Walsh continued by saying that the decline in losses was due to the effort made to keep expenses in check as the business picked up speed.
“Holding costs to a 44 percent increase while revenues climbed by 55 percent, the financial outlook has improved. Profitability will depend on maintaining cost management as the industry returns to more typical levels of output and with high fuel costs set to persist for some time. And the value chain is included in that. To aid in the industry’s revival, our suppliers—including airports and providers of air navigation services—need to put just as much effort into cost management as their clients, according to Walsh.
All areas’ financial performance is anticipated to improve in 2022 compared to 2021. (all regions improved in 2021 compared with 2020 as well).
Lower vaccination rates in Africa have so far slowed the continent’s rebound in aviation travel. However, some catching up is probably going to happen this year, which will help the economy perform better financially. In 2022, net losses are anticipated to be $0.7 billion. Demand (RPKs) is anticipated to reach 72.0% of pre-crisis levels in 2019 and capacity will be 75.2% full.
The only region to achieve profitability in 2022 will be North America, which is predicted to remain the region with the best performance. In 2022, net profit is anticipated to reach $8.8 billion thanks to the sizeable US domestic market and the reopening of overseas markets, notably the North Atlantic. Demand (RPKs) is anticipated to return to pre-crisis levels in 2019 at 95.0%, and capacity will be at 99.5%.

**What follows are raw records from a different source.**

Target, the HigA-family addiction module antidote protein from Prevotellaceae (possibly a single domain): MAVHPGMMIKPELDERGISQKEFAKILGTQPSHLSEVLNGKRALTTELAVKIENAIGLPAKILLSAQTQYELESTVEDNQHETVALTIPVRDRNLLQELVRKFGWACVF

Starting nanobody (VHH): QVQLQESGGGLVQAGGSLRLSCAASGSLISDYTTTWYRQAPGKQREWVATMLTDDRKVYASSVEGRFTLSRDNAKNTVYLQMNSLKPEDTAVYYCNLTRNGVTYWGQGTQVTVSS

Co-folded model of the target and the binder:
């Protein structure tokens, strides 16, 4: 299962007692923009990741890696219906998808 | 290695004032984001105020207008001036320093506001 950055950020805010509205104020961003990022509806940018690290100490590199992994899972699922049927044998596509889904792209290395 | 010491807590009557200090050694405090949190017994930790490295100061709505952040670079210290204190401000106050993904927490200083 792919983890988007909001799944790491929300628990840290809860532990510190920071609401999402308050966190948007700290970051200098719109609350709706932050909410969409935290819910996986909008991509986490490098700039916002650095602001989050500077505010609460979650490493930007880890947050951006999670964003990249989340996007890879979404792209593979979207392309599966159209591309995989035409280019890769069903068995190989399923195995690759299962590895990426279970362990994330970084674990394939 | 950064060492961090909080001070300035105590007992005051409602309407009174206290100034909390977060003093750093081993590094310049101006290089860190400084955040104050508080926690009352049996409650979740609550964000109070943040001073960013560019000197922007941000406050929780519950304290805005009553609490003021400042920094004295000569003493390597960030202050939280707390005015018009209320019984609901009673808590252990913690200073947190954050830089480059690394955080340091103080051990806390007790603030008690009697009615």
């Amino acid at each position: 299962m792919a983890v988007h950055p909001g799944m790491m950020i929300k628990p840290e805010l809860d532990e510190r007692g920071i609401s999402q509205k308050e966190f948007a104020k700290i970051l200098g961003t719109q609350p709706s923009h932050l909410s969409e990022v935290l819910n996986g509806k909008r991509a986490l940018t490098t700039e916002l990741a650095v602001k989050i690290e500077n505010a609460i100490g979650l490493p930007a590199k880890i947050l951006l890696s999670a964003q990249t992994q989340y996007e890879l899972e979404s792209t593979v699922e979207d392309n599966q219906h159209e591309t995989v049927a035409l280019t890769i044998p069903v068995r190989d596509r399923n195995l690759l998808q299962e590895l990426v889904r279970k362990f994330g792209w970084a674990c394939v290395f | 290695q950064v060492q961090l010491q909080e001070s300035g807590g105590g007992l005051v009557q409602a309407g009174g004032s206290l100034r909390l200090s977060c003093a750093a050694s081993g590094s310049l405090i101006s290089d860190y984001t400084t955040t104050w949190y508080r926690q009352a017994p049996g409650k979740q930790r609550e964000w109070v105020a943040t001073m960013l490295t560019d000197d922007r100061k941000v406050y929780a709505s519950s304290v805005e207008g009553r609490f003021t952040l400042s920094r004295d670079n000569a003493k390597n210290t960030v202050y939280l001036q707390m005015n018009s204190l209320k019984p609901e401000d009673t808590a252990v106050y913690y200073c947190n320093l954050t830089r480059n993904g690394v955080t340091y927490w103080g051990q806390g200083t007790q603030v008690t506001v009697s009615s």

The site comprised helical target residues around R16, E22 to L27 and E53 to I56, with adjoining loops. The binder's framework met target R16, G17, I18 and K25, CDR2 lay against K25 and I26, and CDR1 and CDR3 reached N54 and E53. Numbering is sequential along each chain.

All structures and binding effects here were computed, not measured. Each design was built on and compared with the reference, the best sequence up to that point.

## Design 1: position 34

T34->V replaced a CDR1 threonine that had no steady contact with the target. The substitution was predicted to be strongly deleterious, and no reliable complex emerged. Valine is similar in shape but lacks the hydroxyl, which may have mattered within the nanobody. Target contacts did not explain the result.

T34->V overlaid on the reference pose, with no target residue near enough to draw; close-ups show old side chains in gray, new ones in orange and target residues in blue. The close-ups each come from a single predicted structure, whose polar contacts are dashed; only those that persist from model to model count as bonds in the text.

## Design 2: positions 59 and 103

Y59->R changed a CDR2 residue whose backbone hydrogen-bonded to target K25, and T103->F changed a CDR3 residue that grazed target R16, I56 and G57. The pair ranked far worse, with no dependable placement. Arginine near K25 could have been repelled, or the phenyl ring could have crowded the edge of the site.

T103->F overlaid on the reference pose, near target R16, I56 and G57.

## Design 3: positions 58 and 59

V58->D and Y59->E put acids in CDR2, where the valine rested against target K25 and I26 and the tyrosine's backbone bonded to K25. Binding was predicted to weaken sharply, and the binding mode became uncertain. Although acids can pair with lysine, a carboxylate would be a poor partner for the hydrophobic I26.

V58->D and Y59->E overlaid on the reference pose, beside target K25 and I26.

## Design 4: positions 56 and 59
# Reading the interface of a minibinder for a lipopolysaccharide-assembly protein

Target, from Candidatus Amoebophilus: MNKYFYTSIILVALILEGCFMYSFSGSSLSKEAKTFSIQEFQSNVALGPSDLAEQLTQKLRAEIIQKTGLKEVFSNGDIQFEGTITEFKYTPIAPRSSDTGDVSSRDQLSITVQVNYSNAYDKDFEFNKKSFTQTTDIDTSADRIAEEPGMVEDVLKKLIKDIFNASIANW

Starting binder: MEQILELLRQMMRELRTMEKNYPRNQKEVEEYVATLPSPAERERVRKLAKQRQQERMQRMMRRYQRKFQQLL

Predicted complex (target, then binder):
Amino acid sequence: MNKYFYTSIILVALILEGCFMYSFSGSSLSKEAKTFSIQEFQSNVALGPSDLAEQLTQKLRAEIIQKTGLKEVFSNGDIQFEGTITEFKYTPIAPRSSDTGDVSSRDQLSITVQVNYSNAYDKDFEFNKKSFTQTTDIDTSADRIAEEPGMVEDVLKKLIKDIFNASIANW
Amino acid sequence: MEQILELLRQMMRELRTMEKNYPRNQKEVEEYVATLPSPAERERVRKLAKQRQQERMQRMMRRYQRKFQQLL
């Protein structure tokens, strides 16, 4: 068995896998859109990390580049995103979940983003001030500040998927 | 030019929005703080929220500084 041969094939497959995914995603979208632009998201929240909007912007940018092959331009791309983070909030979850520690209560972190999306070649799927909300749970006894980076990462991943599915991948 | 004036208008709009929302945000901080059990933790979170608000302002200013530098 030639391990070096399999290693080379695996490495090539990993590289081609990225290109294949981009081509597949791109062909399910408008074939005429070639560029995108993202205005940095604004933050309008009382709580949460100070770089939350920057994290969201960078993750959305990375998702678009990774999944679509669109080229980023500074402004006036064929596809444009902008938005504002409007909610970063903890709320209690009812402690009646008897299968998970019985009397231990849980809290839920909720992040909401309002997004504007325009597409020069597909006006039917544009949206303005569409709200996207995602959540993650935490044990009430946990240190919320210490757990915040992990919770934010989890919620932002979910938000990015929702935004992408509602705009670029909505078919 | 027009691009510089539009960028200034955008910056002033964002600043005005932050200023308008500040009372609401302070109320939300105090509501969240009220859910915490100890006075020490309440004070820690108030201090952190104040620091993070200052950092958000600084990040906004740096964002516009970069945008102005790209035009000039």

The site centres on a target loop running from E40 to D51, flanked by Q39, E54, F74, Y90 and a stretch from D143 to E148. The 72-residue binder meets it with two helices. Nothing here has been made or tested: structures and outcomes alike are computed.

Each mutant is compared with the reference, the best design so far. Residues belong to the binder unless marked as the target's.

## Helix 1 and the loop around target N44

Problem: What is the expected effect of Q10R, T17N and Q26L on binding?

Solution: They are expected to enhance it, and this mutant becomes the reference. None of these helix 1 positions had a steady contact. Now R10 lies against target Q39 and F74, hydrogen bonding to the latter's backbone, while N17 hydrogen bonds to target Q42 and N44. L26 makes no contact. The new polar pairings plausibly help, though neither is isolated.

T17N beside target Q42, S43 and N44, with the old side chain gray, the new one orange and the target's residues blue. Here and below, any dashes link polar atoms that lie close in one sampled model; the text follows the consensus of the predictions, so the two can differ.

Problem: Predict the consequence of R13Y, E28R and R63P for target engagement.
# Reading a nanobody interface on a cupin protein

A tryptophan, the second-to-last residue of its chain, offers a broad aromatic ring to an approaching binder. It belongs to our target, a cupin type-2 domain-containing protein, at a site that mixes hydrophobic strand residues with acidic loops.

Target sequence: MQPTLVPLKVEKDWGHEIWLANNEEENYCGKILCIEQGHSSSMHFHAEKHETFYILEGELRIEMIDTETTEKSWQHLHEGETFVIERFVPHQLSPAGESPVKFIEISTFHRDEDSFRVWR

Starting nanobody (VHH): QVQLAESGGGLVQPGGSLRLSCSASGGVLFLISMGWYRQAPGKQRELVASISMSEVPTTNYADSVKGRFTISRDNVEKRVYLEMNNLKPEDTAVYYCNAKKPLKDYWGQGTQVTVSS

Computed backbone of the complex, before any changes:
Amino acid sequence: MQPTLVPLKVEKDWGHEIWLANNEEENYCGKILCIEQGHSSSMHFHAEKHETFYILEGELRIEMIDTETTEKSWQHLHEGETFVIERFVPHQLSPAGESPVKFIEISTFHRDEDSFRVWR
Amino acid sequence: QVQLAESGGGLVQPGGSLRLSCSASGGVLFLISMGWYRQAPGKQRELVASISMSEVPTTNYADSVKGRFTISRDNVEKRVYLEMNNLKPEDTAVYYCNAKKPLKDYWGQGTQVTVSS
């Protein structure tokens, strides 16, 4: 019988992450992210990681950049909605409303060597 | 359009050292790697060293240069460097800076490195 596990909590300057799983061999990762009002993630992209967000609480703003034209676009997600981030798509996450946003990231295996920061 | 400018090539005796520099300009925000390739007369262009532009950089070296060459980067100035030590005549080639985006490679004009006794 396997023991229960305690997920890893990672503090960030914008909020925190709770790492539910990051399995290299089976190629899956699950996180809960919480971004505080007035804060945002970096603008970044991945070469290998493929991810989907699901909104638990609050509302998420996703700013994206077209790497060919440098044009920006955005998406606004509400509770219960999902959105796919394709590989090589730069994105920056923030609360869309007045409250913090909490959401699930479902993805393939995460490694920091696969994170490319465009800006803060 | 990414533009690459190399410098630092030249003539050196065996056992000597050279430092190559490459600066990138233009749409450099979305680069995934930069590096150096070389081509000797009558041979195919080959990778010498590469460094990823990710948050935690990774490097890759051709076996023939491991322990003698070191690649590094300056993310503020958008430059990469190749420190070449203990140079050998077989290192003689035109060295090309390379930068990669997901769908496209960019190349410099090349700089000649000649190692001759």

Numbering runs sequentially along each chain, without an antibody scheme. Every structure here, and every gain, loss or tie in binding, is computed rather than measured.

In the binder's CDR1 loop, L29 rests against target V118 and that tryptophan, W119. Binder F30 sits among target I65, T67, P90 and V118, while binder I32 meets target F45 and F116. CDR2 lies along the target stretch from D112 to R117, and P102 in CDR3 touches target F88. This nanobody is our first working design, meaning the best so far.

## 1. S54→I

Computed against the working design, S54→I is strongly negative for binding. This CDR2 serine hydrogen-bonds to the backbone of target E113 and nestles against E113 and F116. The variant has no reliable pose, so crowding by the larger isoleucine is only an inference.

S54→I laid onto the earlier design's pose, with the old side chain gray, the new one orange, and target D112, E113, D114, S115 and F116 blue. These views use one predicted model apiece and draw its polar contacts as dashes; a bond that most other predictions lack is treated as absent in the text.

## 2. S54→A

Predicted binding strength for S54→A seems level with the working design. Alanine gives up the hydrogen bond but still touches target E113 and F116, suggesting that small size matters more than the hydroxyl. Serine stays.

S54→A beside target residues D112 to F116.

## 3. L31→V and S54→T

The war between Russia and Ukraine will continue to obstruct traffic between Europe and Asia-Pacific as well as inside Europe. Although the region is predicted to have a net loss of $3.9 billion in 2022, the war is not anticipated to halt the travel industry’s revival. Demand (RPKs) is anticipated to reach 82.7% of pre-crisis levels in 2019 and capacity to reach 90%.
For Asia-Pacific airlines, the region has lagged in the recovery thus far due to stringent and ongoing travel restrictions (particularly in China) as well as an uneven vaccine distribution. Demand for travel is anticipated to rise quickly when the limitations are lifted. It is anticipated that net losses will drop to $8.9 billion in 2022. Demand (RPKs) is anticipated to reach 73.7 % of pre-crisis levels in 2019 and capacity to reach 81.5 %.